Commercial partnership proposed for public-safety communications
Fledgling Cyren Call Communications, led by Nextel Communications co-founder Morgan O’Brien, today filed a bold public-private proposal with the FCC calling for public safety and commercial wireless carriers to use 30 MHz of spectrum in the 700 MHz band to build a nationwide, next-generation wireless network.
In the proposal, O’Brien asks the FCC to reallocate nationwide spectrum from 747-762 MHz and from 777-792 MHz—swaths scheduled for a January 2008 commercial auction—to this shared network. This 30 MHz of spectrum would be separate from the 24 MHz of spectrum already earmarked for public safety in the 700 MHz band, O’Brien said during a conference call with reporters.
Public safety, represented by a “Public Safety Broadband Trust,” would hold the licenses, would have priority in network usage and would lease spectrum to commercial entities willing to build out public-safety-grade wireless broadband networks in given markets, said O’Brien, who is chairman of Cyren Call Communications.
In return for building out and maintaining the networks according to public-safety specifications, the commercial operators could use the infrastructures to offer commercial services using the considerable spectral capacity not used by public-safety users on a daily basis, O’Brien said. Such providers would be able to offer services at a fraction of the deployment costs that would be associated with paying an auction price for dedicated spectrum in the 700 MHz band.
This would let wireless operators enter commercial markets they might not be able to afford if spectrum was available solely at an auction price.
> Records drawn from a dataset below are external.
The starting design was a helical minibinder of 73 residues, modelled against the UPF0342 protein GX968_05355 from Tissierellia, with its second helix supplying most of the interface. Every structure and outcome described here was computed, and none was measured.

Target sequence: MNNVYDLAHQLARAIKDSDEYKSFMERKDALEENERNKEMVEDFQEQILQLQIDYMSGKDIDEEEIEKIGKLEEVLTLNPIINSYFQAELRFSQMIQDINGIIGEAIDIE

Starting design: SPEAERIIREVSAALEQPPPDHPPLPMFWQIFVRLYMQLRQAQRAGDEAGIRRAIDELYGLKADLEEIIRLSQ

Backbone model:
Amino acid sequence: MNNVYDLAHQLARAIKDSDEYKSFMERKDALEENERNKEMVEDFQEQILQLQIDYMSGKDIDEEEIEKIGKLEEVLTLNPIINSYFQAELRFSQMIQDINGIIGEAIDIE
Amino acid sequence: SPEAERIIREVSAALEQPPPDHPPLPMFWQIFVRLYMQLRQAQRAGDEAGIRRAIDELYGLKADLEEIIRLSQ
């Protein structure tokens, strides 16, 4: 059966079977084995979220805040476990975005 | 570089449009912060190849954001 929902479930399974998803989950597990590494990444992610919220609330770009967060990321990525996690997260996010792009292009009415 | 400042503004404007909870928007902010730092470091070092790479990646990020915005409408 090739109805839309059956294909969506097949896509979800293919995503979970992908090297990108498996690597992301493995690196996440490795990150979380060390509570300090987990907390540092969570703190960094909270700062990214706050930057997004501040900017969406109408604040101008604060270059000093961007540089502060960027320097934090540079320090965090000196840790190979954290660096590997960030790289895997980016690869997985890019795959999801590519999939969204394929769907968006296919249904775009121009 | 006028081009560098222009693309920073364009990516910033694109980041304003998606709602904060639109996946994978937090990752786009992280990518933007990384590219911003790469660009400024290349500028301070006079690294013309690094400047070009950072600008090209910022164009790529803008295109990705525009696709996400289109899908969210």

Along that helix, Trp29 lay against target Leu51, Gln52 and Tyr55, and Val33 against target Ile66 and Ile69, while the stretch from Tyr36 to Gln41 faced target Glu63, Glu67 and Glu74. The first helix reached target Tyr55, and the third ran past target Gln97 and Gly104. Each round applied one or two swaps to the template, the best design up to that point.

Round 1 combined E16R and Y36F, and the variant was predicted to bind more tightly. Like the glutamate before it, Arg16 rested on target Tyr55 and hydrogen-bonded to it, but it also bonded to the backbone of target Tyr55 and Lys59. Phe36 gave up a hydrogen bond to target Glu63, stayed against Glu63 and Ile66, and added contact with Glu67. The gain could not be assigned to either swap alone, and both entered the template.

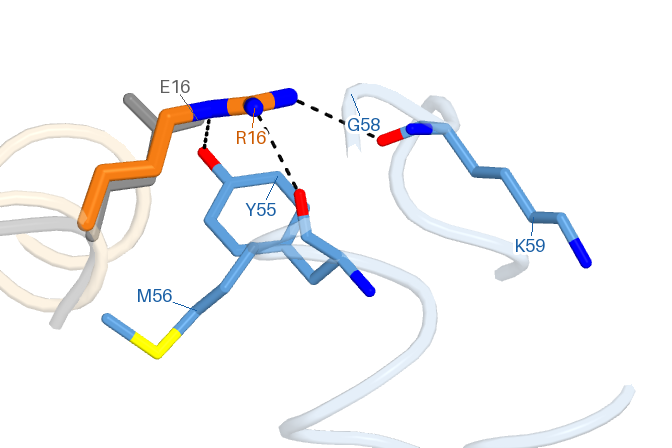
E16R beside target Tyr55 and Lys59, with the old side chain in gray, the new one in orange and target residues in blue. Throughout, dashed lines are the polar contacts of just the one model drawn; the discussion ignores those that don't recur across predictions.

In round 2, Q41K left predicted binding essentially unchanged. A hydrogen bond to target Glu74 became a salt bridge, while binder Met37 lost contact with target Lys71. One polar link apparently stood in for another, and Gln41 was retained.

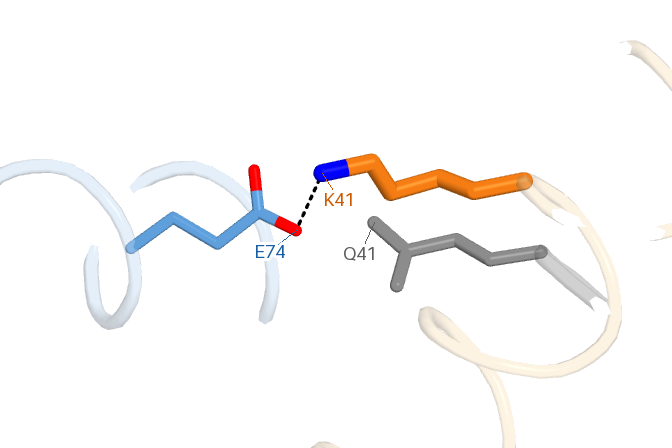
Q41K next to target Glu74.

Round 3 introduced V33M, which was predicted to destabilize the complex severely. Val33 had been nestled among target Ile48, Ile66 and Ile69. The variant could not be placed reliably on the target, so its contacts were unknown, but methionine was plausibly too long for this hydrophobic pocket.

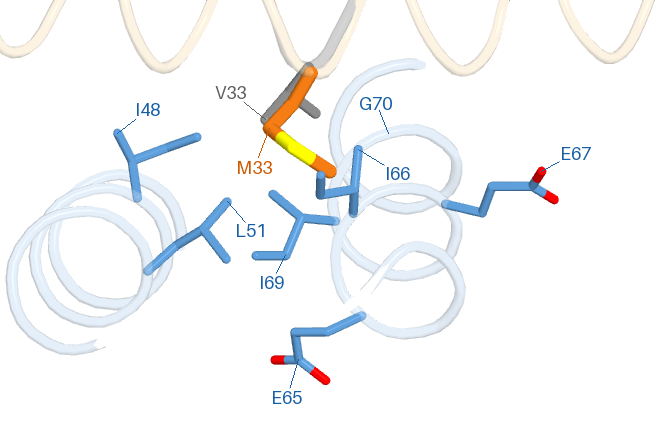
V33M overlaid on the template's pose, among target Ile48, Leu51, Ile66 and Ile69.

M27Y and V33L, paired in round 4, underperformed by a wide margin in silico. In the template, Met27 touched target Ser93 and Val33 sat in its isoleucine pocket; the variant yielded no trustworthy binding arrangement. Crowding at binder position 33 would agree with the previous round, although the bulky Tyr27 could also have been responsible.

Meanwhile, budget-challenged governmental entities would not have to fund the enormous capital expenditures associated with the buildout of a next-generation network. But O’Brien repeatedly emphasized that public-safety traffic would be given priority in the network, even if doing so would result in degradation of the commercial services offered by the provider during a heavy traffic period for public safety, such as in the aftermath of a natural disaster.
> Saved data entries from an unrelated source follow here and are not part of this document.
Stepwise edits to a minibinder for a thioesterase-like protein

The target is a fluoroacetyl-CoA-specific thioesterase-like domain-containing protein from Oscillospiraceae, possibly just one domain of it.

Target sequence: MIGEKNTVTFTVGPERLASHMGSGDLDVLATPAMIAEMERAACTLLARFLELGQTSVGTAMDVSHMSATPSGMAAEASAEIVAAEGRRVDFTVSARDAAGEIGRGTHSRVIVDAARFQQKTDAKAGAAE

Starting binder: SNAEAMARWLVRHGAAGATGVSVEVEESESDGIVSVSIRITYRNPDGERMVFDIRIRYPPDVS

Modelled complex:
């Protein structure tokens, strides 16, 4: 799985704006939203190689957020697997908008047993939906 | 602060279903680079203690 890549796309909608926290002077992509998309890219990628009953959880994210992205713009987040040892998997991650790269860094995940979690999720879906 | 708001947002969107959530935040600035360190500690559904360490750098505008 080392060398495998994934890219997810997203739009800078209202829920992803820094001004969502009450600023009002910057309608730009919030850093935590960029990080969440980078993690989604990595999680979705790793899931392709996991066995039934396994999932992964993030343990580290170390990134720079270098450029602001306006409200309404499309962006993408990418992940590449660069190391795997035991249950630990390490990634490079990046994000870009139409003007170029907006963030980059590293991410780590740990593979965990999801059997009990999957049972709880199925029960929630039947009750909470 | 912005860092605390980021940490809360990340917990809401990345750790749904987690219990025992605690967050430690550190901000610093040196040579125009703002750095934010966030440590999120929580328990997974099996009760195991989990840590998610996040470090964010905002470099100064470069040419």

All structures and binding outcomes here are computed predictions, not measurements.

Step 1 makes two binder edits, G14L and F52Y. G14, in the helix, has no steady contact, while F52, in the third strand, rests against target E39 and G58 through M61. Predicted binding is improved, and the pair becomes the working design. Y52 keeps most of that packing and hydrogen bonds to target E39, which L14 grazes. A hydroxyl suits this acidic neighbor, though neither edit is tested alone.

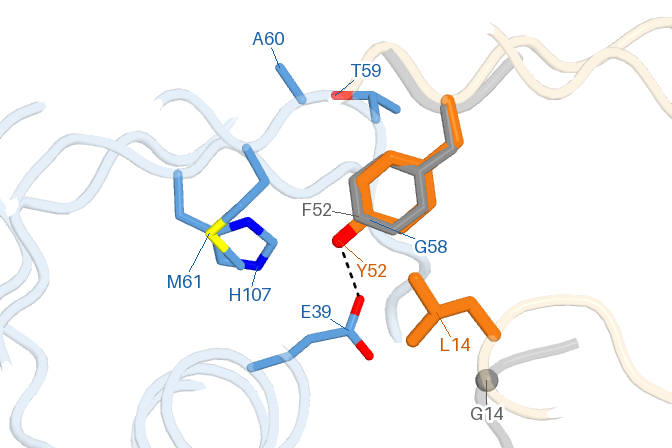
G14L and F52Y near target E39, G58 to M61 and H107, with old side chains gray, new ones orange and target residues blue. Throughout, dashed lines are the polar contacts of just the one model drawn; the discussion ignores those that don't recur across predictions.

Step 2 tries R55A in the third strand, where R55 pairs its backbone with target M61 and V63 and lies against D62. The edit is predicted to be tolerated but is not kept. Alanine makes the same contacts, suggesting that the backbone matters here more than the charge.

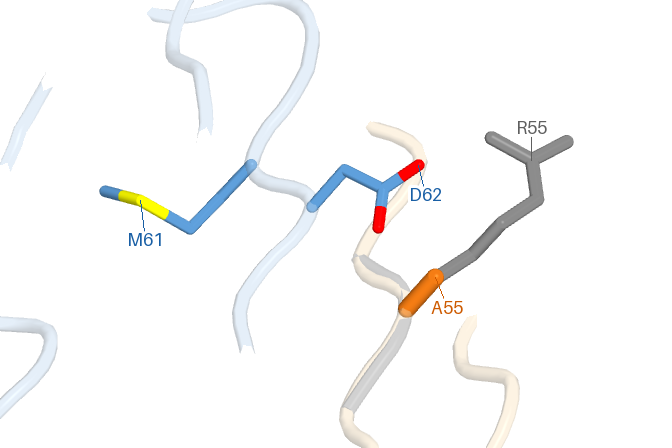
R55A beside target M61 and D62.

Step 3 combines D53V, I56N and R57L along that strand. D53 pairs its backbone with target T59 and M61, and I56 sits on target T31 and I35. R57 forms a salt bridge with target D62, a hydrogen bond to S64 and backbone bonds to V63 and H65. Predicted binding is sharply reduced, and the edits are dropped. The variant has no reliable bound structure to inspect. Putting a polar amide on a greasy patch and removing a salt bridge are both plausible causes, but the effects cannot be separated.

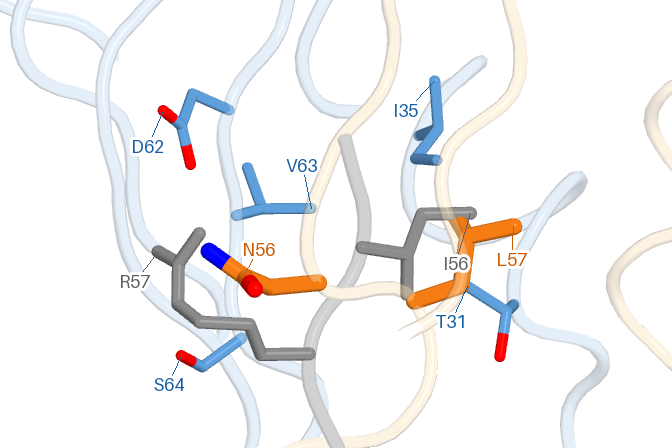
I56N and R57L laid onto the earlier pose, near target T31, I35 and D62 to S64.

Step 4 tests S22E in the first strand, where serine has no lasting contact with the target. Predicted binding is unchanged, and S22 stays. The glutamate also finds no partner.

“Unless public safety has the preferred position, there is no way public safety could—or should—agree to share a network, so that is an absolutely essential element of our proposed design,” O’Brien said.
Such a public-private proposal is a stark contrast to that used today by public-safety entities, which typically own and operate their systems independently. But O’Brien said that traditional model has left first responders with communications tools that are significantly less feature-rich than the commercial systems used by the public they hope to protect.
“It is a relative history that public-safety communications system are behind—and falling farther behind every day—the state of wireless communications in this country,” O’Brien said, noting that public-safety communications equipment also costs more than commercial equipment, because the limited market undermines economies of scale.
“I call it the public-safety conundrum: With so few users, how do support the cost of the network to supply the needs [of first responders]?” he said.
Cyren envisions the terrestrial, wireless IP network consisting of 37,000 cell sites serving 99% of the U.S. population, O’Brien said. A complementary satellite-based IP network would fill coverage gaps and to provide redundancy in situations where the terrestrial network is unavailable—something that happened in the aftermath of Hurricane Katrina.
O’Brien said Cyren has run several financial models to determine the economic feasibility of its proposal but declined to share specifics. However, money generated by the leases in heavily populated metropolitan areas likely would be used to offset the costs of deploying the network in rural areas, where the commercial opportunities are not great, O’Brien said.
O’Brien acknowledged that the Cyren proposal faces many hurdles. Perhaps the toughest aspects of the proposal will be trying to convince Congress to rewrite its plan for the 700 MHz auction and to persuade public-safety officials that they trust a commercial entity to develop a network that meets first responders’ needs for network reliability.
Despite these challenges, O’Brien said he and other Cyren officials plan to make the effort, beginning with speaking engagements throughout the country.
“We’re acting as if our lives depend on this, because—in some cases—they do depend on it,” O’Brien said.